EXERCISE INSTRUCTIONS:
Please copy out the lines in the entries that contain "packing".

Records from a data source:
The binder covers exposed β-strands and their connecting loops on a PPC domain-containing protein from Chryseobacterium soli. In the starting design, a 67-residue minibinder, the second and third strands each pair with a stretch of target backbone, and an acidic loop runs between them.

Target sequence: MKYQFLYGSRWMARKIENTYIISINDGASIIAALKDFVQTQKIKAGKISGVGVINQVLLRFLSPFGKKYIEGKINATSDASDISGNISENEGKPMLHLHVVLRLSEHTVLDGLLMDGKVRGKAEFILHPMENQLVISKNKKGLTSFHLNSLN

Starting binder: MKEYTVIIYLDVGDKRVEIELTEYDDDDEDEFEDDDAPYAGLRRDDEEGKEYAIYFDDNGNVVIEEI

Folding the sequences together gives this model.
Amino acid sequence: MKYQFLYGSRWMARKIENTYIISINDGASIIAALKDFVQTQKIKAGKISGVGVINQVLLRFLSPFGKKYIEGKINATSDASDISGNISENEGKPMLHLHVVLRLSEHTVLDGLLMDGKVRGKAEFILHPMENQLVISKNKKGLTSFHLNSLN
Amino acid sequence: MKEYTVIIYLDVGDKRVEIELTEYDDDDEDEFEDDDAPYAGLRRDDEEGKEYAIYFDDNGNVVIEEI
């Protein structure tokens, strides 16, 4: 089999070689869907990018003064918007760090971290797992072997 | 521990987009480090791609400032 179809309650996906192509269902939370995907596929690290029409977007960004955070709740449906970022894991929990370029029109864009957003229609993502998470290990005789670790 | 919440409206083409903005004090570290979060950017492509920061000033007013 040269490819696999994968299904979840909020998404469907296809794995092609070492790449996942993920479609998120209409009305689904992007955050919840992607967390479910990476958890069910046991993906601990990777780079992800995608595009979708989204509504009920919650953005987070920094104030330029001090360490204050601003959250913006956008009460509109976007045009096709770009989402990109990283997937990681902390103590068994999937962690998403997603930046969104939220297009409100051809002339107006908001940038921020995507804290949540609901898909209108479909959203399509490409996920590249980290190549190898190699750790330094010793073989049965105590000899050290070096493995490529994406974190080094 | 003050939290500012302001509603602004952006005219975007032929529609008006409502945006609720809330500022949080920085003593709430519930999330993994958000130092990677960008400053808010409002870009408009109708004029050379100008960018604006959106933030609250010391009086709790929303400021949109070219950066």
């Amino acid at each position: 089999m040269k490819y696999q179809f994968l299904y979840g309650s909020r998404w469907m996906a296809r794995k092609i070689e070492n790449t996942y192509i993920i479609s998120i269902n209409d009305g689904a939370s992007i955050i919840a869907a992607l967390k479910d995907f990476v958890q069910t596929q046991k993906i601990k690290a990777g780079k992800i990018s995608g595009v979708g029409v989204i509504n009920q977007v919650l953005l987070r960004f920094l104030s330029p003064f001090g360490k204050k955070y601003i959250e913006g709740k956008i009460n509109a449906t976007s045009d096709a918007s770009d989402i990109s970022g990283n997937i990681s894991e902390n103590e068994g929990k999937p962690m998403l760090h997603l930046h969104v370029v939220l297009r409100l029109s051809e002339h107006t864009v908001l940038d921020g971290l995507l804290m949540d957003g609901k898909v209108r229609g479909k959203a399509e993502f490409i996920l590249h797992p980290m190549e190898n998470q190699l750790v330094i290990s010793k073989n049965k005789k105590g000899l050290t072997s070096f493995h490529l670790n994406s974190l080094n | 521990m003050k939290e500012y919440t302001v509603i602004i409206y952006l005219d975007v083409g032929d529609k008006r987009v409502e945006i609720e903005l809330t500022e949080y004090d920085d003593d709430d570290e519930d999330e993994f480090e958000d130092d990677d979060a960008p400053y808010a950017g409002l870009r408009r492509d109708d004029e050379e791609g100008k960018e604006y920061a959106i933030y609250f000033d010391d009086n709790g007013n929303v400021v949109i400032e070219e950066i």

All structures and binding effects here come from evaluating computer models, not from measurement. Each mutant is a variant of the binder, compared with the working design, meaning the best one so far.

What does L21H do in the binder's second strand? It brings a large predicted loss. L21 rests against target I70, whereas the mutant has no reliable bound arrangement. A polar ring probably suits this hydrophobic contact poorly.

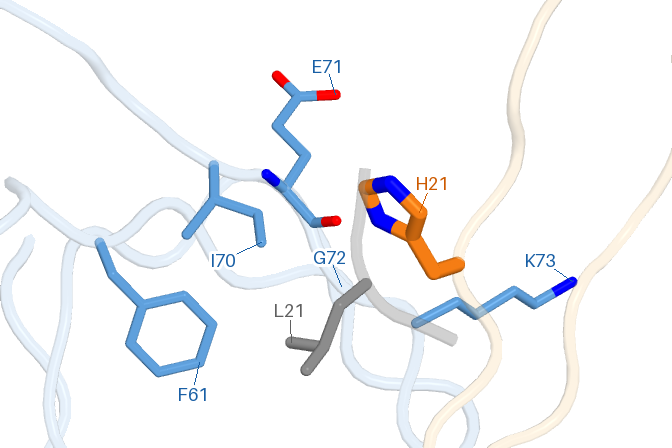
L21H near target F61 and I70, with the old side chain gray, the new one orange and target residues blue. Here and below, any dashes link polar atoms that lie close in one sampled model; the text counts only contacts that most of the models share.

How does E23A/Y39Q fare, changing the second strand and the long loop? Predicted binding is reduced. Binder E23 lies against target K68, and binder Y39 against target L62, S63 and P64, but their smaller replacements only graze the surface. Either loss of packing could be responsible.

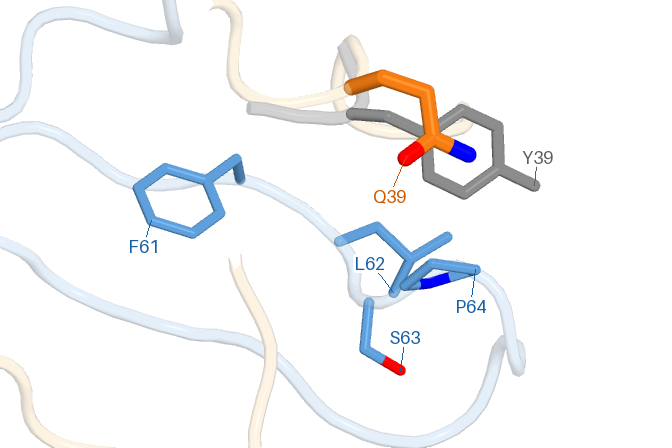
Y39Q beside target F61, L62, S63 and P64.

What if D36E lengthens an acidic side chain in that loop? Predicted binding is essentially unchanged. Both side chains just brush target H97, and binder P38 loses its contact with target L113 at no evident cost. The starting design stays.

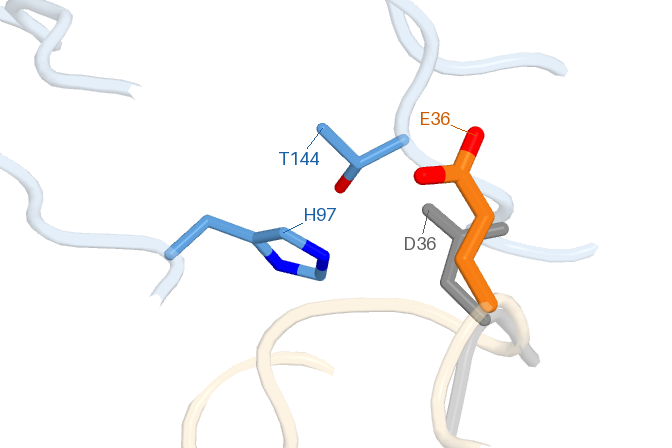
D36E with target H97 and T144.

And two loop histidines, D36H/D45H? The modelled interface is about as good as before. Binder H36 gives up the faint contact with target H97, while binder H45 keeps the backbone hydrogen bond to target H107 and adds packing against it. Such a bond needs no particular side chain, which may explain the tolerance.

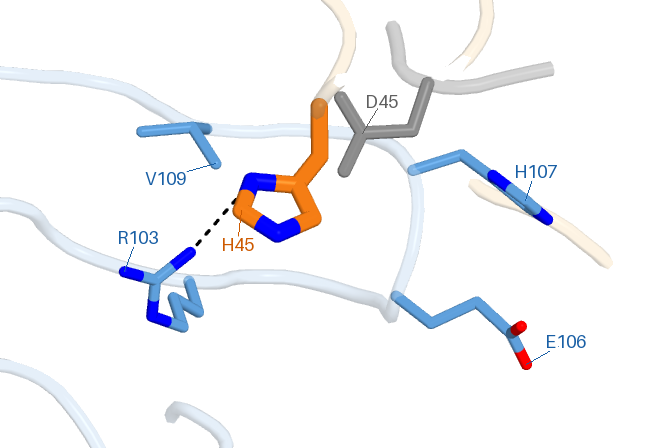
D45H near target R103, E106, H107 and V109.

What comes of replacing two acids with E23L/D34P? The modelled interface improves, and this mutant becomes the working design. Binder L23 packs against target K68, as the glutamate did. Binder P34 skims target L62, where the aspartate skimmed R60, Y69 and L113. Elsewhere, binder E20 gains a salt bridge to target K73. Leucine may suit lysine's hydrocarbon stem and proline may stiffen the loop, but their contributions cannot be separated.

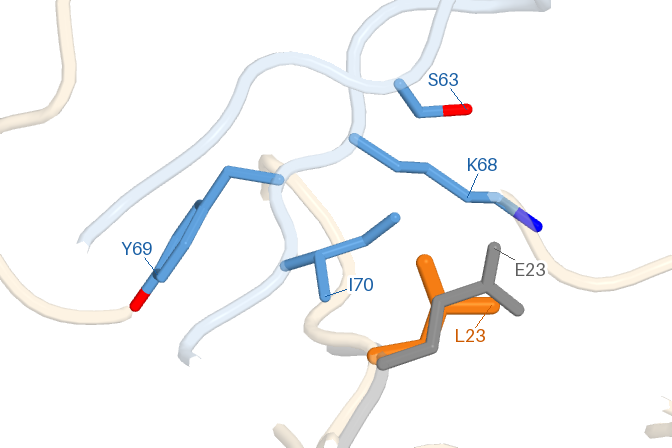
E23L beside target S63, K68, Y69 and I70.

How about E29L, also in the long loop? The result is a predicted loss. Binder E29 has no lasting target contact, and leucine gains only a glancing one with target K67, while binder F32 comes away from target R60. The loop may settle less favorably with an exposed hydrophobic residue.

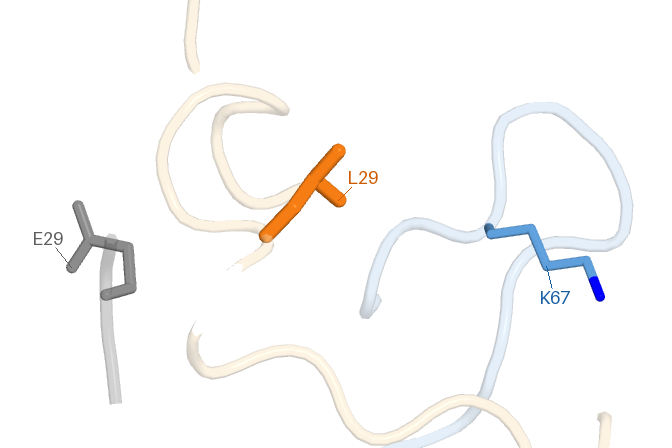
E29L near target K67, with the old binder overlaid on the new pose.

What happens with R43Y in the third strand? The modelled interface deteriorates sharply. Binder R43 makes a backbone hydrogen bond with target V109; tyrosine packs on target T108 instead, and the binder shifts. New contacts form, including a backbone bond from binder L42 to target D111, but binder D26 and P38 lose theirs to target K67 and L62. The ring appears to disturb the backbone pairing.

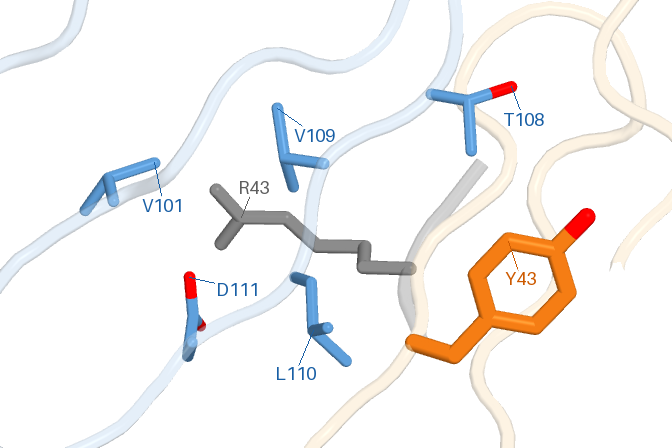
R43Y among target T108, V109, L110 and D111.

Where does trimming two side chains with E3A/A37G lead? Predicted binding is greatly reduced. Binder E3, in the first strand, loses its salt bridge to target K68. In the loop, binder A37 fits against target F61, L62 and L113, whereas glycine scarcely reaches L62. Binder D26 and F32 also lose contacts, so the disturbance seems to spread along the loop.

SOLUTION TO THIS EXERCISE:
How does E23A/Y39Q fare, changing the second strand and the long loop? Predicted binding is reduced. Binder E23 lies against target K68, and binder Y39 against target L62, S63 and P64, but their smaller replacements only graze the surface. Either loss of packing could be responsible.
And two loop histidines, D36H/D45H? The modelled interface is about as good as before. Binder H36 gives up the faint contact with target H97, while binder H45 keeps the backbone hydrogen bond to target H107 and adds packing against it. Such a bond needs no particular side chain, which may explain the tolerance.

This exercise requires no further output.